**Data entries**
————————
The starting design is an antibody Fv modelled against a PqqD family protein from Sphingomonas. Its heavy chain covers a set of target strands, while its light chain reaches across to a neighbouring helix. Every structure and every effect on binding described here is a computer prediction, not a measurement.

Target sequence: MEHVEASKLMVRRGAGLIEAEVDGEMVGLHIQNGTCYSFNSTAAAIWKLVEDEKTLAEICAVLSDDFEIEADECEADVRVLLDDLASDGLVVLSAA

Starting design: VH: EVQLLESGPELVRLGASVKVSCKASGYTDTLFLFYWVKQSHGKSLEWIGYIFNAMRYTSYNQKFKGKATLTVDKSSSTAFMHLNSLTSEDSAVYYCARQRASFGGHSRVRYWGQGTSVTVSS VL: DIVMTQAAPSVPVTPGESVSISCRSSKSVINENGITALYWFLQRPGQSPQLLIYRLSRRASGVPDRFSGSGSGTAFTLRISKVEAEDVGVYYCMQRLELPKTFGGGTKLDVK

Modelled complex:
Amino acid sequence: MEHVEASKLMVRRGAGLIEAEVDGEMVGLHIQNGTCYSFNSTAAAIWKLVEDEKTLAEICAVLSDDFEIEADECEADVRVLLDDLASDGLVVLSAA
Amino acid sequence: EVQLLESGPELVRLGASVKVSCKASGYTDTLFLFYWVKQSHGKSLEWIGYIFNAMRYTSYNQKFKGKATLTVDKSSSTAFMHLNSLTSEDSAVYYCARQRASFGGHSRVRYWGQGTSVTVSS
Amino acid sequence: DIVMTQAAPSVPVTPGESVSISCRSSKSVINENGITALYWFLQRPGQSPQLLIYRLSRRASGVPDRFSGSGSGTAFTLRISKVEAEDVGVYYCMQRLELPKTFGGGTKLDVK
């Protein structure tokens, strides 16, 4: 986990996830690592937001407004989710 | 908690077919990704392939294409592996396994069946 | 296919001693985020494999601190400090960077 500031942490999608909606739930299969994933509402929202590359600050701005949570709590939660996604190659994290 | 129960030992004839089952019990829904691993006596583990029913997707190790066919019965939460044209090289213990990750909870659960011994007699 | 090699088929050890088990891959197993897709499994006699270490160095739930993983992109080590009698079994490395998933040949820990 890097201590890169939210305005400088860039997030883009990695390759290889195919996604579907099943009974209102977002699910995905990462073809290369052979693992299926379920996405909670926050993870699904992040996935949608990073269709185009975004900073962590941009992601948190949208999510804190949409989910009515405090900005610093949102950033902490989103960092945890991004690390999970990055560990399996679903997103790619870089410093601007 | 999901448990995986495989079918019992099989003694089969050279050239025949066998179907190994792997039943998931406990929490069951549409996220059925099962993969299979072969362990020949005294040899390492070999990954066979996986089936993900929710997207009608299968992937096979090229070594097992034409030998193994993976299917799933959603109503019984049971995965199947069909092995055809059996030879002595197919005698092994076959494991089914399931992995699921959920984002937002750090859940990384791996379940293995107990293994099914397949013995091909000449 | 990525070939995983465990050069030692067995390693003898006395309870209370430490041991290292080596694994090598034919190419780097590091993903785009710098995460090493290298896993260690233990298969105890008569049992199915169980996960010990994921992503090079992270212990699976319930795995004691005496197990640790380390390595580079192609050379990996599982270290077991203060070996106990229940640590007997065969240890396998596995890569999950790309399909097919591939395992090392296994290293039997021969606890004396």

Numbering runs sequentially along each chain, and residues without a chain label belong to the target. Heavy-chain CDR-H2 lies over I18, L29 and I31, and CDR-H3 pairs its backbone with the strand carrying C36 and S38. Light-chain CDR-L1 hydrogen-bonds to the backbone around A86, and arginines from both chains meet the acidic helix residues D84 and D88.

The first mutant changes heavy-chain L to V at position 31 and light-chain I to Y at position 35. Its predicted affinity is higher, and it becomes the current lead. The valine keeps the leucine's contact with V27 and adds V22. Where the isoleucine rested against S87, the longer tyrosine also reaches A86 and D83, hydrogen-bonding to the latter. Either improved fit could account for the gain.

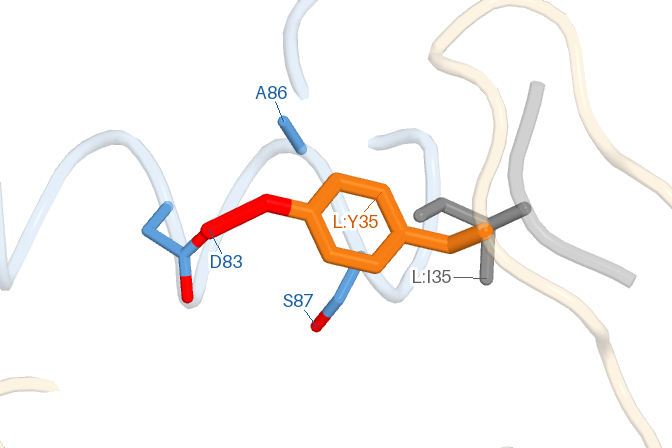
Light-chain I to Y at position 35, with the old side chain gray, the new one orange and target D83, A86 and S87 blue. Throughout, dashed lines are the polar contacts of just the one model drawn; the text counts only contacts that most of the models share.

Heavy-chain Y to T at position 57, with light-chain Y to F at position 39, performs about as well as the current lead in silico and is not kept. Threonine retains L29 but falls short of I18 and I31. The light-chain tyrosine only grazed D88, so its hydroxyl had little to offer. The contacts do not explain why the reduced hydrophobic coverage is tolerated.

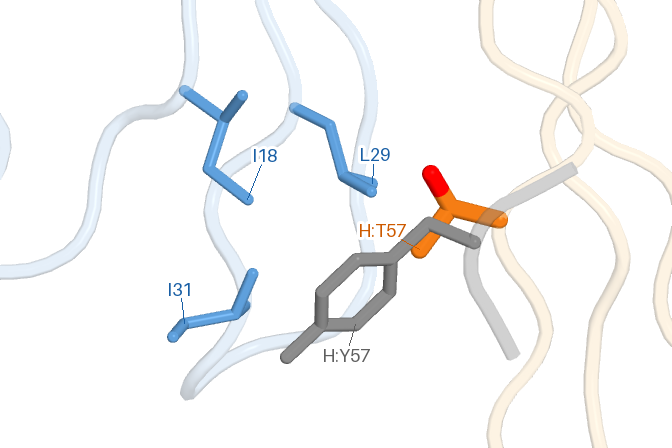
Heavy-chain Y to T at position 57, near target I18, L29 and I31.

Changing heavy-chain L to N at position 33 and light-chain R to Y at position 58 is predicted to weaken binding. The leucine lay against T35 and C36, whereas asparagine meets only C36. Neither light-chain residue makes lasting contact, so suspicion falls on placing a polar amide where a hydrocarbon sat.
————————
**What is expected**
Find each line in the records holding the string "MEHVEASKLMVRRGAGLIEAEVDGEMVGLHIQNGTCYSFNSTAAAIWKLVEDEKTLAEICAVLSDDFEIEADECEADVRVLLDDLASDGLVVLSAA" and show it.

**Task result**
Target sequence: MEHVEASKLMVRRGAGLIEAEVDGEMVGLHIQNGTCYSFNSTAAAIWKLVEDEKTLAEICAVLSDDFEIEADECEADVRVLLDDLASDGLVVLSAA
Amino acid sequence: MEHVEASKLMVRRGAGLIEAEVDGEMVGLHIQNGTCYSFNSTAAAIWKLVEDEKTLAEICAVLSDDFEIEADECEADVRVLLDDLASDGLVVLSAA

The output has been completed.